What to do:
Search the material below for the word "repeated" and copy every line in which it occurs.

** Opening Records for this task block **

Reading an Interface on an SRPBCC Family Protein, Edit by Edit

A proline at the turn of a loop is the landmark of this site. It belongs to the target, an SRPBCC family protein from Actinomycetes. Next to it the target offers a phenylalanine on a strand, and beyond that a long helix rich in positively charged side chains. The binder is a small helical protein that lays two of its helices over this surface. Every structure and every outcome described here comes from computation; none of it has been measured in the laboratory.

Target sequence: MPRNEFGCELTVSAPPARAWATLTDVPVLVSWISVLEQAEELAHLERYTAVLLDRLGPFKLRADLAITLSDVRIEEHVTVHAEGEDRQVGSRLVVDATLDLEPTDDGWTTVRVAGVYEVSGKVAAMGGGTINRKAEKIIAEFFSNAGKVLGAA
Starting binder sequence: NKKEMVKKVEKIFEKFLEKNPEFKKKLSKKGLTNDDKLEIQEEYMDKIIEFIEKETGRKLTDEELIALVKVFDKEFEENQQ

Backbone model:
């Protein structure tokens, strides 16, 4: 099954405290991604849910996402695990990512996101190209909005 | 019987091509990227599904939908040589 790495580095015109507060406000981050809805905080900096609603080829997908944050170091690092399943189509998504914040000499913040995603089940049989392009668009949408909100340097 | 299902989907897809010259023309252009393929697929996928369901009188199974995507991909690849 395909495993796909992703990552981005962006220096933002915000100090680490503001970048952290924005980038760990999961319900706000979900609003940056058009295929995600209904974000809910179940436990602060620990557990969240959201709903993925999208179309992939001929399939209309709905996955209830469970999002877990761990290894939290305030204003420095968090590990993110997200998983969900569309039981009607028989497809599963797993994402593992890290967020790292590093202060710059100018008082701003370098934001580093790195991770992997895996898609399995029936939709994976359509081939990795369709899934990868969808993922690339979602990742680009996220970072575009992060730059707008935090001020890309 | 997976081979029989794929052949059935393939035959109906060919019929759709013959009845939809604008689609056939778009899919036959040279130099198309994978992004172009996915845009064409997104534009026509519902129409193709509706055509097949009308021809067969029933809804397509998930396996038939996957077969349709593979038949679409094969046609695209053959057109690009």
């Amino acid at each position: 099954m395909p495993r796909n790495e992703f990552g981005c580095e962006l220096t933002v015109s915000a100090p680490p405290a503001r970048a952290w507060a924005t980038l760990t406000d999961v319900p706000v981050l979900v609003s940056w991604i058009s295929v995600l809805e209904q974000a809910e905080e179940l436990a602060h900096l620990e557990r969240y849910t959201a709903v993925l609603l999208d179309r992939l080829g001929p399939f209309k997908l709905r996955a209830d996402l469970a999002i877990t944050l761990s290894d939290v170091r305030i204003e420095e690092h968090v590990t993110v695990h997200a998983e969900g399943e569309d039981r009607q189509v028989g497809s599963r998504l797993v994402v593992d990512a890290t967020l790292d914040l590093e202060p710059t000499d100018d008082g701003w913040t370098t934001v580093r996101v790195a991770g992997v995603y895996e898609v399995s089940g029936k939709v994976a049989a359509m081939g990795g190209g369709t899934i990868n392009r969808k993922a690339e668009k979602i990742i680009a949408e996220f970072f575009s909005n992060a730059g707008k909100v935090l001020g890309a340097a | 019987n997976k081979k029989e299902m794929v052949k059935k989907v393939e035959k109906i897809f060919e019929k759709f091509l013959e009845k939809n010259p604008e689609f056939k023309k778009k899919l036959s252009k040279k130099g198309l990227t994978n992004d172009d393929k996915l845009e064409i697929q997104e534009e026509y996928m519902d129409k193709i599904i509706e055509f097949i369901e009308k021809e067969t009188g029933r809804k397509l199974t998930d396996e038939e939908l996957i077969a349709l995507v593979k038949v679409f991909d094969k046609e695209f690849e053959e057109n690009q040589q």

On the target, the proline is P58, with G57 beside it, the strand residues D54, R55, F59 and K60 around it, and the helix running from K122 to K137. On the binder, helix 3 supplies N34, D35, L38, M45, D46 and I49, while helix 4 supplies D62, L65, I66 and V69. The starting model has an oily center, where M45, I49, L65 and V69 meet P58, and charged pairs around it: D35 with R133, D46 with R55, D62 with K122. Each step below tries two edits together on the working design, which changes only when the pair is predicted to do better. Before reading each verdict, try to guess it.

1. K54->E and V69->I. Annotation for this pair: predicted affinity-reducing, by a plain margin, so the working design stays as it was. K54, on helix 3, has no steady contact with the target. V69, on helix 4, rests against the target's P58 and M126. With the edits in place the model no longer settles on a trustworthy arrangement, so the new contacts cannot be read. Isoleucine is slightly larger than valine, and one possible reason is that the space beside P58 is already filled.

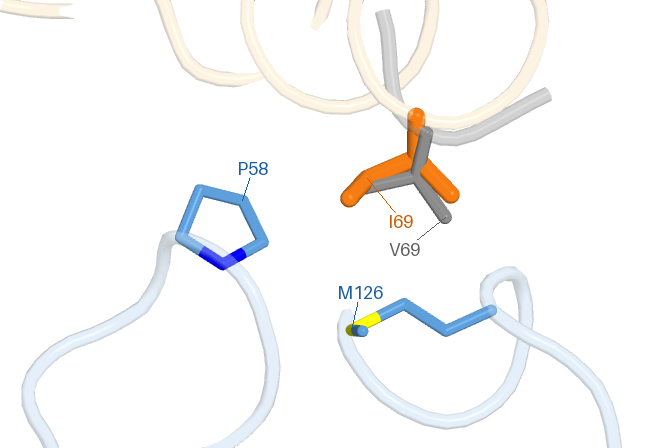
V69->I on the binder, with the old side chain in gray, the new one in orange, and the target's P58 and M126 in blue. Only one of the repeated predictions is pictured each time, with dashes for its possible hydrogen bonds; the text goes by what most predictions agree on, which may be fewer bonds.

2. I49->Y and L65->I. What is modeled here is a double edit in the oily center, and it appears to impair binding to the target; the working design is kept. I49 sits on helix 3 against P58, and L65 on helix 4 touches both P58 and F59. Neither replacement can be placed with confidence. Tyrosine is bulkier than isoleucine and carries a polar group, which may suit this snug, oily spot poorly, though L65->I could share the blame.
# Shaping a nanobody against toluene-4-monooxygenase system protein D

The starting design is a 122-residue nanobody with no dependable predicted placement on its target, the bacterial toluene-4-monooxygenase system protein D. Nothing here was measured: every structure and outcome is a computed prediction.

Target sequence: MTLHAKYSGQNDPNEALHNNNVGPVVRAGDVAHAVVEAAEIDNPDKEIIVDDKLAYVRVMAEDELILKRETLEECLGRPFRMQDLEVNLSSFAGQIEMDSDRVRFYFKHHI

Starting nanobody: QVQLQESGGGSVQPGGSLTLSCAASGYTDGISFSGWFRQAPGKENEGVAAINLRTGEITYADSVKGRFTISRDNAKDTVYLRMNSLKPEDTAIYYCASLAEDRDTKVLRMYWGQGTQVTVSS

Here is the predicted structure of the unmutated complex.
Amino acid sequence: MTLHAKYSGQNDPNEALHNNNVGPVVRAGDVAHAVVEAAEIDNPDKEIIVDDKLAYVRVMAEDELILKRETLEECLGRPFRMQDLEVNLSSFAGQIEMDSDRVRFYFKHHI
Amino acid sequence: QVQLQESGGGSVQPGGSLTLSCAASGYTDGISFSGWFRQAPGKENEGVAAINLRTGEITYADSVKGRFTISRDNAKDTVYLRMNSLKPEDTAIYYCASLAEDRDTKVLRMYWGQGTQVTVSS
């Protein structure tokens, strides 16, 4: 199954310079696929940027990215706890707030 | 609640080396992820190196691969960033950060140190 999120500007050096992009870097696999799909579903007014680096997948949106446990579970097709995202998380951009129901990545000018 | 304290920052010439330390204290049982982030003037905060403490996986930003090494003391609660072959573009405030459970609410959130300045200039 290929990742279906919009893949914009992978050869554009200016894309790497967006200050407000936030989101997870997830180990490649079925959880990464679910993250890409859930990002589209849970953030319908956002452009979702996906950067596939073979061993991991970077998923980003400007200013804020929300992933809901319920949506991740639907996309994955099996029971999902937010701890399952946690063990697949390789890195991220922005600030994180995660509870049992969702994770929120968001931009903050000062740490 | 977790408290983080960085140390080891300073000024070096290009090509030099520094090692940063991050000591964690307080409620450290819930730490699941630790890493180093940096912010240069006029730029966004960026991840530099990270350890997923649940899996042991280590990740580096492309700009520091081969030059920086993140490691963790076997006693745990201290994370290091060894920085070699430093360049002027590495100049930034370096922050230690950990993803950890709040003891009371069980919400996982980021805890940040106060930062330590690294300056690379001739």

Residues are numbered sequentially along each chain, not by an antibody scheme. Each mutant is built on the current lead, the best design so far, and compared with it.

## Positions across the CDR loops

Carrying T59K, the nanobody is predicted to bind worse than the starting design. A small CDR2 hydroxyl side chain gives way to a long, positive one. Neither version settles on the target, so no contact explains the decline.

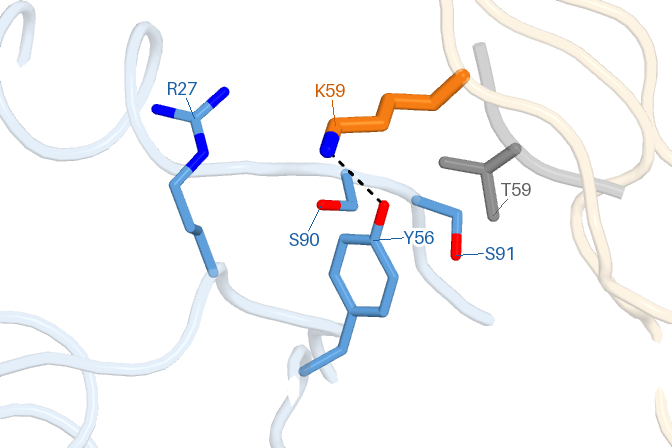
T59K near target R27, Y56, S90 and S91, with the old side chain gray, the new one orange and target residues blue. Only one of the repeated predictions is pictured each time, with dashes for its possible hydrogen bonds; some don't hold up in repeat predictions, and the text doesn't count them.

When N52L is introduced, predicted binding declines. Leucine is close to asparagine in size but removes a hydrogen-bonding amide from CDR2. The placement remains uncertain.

** Closing Records for this task block **

The completed task:
V69->I on the binder, with the old side chain in gray, the new one in orange, and the target's P58 and M126 in blue. Only one of the repeated predictions is pictured each time, with dashes for its possible hydrogen bonds; the text goes by what most predictions agree on, which may be fewer bonds.
T59K near target R27, Y56, S90 and S91, with the old side chain gray, the new one orange and target residues blue. Only one of the repeated predictions is pictured each time, with dashes for its possible hydrogen bonds; some don't hold up in repeat predictions, and the text doesn't count them.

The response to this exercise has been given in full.